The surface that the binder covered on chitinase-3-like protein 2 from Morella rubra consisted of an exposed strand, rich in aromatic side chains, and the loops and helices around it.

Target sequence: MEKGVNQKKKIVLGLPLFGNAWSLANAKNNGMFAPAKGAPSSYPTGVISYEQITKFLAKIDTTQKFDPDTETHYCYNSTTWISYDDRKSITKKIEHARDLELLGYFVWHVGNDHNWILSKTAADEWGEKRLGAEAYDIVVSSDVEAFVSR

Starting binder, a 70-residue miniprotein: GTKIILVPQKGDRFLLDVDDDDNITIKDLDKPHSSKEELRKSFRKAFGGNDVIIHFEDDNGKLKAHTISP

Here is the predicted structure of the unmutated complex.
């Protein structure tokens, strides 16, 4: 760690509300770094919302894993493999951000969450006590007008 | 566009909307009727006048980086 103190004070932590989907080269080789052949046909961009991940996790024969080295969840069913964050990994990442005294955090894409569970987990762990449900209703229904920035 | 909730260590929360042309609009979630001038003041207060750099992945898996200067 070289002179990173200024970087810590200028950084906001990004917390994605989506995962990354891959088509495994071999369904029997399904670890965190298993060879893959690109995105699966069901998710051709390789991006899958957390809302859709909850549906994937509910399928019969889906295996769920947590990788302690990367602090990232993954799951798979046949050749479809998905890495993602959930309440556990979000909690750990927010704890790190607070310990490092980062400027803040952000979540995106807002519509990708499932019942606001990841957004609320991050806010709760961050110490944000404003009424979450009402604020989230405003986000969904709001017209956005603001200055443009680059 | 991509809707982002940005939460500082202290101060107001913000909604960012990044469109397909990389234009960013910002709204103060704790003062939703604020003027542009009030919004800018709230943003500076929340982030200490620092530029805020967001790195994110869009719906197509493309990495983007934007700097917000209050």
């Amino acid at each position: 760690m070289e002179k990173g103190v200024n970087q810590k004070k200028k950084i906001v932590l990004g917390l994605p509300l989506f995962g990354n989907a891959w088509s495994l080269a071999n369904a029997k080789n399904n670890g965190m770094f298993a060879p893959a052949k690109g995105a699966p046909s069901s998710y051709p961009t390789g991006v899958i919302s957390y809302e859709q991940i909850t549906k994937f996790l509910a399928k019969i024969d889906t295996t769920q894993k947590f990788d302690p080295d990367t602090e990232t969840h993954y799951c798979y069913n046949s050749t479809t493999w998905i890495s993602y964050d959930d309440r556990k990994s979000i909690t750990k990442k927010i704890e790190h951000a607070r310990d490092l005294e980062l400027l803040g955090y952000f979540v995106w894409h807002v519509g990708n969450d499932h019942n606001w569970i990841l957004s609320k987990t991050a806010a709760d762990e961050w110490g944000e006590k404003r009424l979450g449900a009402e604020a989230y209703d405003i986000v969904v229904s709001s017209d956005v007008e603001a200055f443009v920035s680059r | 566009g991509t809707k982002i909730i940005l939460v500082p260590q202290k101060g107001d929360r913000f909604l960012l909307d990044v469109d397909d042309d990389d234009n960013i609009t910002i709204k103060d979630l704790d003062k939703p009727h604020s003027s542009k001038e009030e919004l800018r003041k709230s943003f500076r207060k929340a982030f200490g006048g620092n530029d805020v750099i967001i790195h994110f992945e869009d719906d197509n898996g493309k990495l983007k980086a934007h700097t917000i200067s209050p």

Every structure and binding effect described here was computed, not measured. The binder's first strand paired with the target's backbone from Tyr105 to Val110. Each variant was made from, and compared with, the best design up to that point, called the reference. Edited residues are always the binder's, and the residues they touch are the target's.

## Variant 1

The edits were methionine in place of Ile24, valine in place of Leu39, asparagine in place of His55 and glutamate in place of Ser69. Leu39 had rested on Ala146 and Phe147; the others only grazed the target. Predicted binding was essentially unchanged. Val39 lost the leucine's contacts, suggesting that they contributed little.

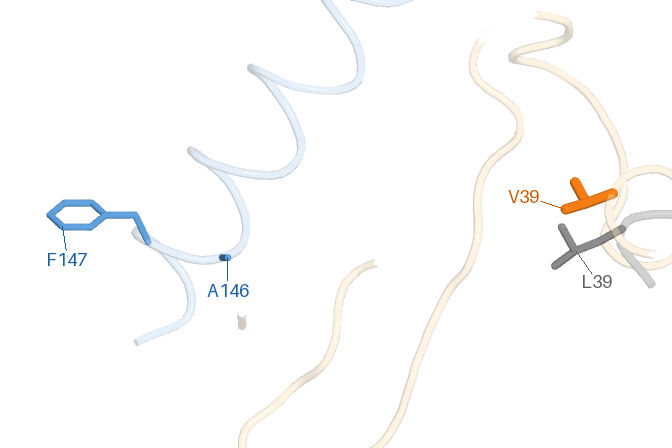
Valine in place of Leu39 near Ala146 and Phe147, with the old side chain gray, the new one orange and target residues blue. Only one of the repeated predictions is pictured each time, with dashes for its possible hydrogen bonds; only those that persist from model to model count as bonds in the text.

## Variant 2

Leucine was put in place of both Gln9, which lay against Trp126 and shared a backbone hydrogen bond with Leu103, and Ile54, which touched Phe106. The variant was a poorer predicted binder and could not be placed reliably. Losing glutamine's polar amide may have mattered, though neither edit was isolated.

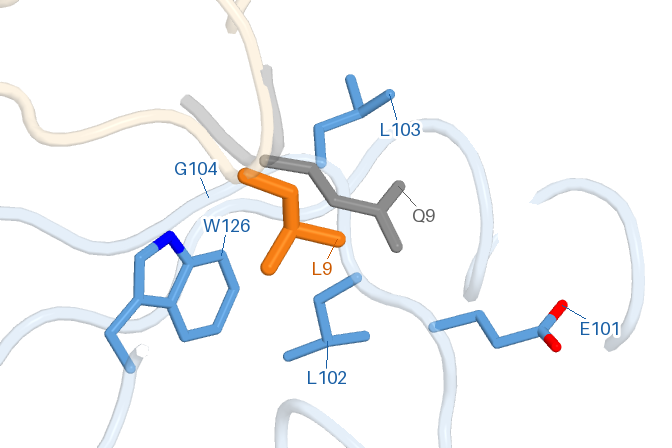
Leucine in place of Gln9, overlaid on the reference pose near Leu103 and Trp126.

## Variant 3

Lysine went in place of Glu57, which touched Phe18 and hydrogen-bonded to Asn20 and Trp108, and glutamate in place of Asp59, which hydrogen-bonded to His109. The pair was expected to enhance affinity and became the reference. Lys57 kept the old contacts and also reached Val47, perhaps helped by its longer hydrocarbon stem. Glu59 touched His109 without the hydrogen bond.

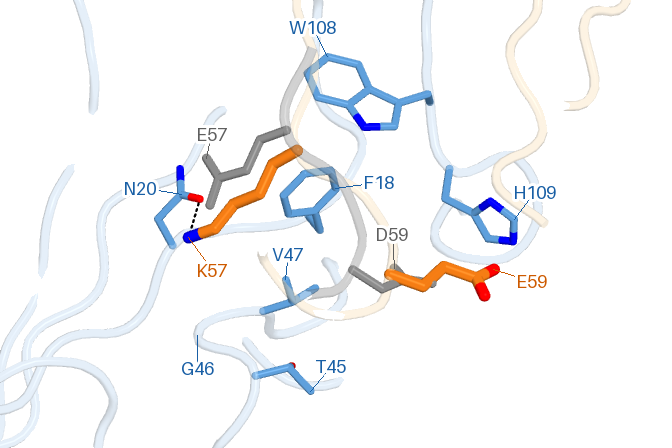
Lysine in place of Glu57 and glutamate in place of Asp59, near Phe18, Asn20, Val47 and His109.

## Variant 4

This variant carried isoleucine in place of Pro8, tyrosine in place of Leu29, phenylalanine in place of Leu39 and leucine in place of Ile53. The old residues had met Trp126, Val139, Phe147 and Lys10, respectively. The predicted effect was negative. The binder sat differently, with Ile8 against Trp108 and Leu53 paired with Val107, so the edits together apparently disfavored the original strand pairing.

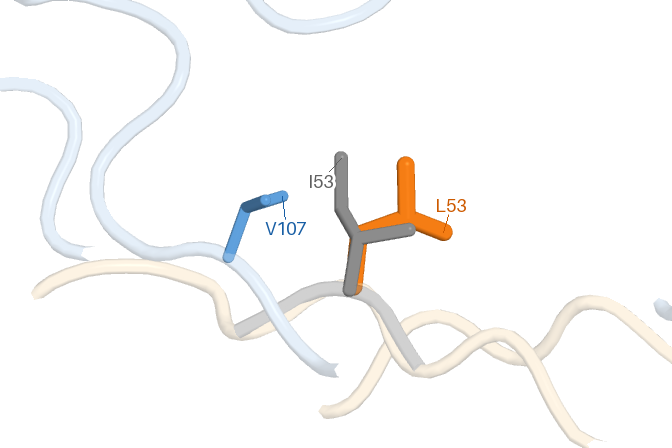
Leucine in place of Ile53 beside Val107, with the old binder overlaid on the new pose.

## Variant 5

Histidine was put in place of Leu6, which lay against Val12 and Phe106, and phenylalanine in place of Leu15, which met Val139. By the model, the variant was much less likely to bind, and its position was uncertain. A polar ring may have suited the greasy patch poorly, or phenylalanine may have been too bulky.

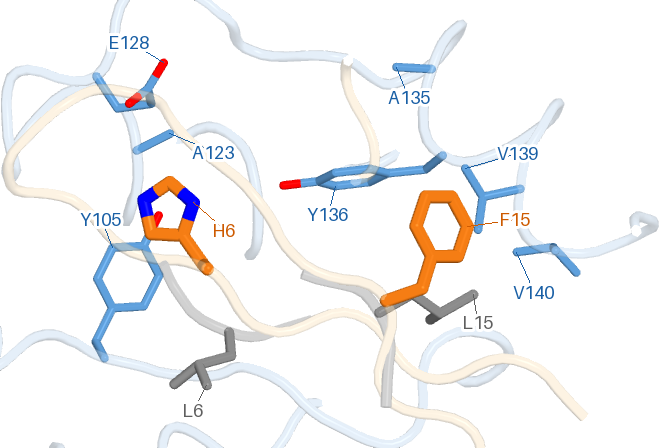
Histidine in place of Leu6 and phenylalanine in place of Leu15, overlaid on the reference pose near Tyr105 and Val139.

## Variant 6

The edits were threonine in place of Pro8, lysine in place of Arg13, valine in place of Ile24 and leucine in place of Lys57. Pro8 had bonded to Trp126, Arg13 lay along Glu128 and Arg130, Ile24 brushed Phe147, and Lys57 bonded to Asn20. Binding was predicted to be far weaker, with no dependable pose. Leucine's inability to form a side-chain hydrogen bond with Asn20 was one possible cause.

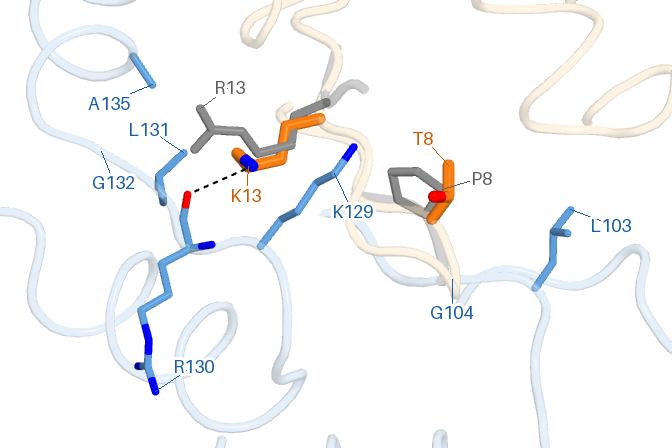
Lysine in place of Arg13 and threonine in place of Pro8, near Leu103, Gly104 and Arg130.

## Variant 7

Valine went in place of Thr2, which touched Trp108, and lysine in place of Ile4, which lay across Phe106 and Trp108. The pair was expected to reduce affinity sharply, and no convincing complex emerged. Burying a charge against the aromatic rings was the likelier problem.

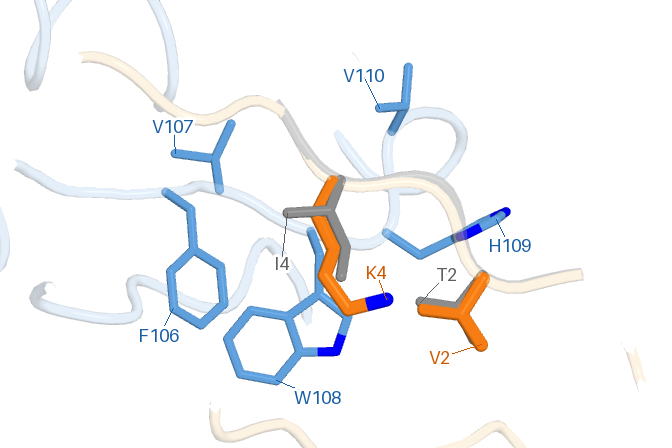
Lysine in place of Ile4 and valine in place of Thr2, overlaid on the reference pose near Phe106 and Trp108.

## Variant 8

################

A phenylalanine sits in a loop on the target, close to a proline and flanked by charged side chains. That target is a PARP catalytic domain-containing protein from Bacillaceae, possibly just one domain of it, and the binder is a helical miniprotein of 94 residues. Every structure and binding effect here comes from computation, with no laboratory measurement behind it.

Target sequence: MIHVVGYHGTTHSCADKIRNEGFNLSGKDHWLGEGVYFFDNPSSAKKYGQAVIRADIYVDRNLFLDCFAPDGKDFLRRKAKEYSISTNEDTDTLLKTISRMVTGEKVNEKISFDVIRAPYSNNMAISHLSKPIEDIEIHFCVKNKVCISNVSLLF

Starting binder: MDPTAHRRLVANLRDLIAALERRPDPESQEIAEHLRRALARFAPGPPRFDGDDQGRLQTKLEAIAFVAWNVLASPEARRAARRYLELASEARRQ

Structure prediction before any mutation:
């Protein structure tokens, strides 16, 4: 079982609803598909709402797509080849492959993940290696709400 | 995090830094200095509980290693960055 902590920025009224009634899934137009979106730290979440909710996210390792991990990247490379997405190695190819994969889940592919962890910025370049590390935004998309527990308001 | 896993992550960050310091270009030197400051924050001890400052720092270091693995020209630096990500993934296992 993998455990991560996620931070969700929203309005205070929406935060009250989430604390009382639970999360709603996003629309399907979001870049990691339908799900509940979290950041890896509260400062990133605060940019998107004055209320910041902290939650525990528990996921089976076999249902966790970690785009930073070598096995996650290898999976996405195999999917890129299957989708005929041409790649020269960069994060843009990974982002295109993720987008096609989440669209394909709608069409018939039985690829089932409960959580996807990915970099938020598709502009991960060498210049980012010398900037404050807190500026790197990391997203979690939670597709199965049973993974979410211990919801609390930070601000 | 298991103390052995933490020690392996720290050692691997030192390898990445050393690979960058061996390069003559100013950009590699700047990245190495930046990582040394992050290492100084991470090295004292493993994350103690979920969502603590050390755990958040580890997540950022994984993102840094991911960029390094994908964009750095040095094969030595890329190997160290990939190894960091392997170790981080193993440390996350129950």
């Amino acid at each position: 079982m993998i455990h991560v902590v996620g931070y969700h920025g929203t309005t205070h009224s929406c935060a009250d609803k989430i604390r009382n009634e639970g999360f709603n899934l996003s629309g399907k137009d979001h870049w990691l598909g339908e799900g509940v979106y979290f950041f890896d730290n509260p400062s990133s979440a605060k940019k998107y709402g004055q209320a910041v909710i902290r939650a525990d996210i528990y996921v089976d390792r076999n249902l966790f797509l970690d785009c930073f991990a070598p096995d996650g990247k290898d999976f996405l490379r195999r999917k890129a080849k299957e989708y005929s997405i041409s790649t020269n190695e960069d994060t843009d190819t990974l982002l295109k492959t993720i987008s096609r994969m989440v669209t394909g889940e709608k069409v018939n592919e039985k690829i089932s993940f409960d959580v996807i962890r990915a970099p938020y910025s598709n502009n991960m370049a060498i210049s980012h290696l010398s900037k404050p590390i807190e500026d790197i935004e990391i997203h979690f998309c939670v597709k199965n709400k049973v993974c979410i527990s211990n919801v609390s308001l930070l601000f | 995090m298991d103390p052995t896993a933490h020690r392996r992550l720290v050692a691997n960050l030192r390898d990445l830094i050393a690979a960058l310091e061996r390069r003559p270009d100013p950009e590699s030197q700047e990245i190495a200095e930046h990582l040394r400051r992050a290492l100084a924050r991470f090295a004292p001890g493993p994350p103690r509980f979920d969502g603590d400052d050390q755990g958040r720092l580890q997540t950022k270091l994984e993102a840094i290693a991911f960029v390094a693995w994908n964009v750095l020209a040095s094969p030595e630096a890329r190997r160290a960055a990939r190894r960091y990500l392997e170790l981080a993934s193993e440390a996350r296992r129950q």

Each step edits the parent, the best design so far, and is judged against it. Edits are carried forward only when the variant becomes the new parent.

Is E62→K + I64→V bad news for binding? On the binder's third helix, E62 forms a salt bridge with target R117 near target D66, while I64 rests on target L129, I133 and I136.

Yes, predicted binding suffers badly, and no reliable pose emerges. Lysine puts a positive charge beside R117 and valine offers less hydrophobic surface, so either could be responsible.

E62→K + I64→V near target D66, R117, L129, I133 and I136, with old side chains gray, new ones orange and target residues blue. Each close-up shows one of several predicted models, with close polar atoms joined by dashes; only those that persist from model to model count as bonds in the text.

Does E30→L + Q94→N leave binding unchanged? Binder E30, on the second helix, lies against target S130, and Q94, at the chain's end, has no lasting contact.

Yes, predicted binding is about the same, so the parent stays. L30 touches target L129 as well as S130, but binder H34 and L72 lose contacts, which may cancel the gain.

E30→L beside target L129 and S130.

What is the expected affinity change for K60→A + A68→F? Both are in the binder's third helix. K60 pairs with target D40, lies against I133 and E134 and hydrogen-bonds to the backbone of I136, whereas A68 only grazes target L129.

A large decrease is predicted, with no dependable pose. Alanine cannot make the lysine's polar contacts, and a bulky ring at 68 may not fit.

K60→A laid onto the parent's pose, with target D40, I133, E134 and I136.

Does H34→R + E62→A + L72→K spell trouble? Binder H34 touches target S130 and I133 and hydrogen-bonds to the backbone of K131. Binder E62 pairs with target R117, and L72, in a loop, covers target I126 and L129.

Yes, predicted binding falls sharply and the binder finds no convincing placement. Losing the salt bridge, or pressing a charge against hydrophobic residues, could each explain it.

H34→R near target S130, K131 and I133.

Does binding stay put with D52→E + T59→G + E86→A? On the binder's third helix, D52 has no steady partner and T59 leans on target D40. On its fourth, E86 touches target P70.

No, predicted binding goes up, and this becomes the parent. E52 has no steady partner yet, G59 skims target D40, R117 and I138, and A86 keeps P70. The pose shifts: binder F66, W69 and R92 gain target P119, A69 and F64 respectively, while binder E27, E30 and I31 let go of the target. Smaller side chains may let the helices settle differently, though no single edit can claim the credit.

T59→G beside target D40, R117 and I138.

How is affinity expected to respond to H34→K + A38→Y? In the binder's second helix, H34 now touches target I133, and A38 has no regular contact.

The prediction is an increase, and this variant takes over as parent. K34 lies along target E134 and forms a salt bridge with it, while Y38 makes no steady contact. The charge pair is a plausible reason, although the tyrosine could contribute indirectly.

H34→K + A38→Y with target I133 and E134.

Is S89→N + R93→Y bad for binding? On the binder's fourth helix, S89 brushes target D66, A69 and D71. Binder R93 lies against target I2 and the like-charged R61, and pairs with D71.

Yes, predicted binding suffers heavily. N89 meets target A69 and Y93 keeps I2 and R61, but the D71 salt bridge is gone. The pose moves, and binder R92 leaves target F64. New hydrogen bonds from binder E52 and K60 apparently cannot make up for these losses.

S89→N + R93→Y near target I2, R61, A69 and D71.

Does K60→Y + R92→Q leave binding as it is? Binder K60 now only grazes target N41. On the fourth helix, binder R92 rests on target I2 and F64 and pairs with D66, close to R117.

################

**Task to complete**: Go through the data above and find the lines with the word "tyrosine". Copy each of those lines.

**Solution to this exercise**:
This variant carried isoleucine in place of Pro8, tyrosine in place of Leu29, phenylalanine in place of Leu39 and leucine in place of Ile53. The old residues had met Trp126, Val139, Phe147 and Lys10, respectively. The predicted effect was negative. The binder sat differently, with Ile8 against Trp108 and Leu53 paired with Val107, so the edits together apparently disfavored the original strand pairing.
The prediction is an increase, and this variant takes over as parent. K34 lies along target E134 and forms a salt bridge with it, while Y38 makes no steady contact. The charge pair is a plausible reason, although the tyrosine could contribute indirectly.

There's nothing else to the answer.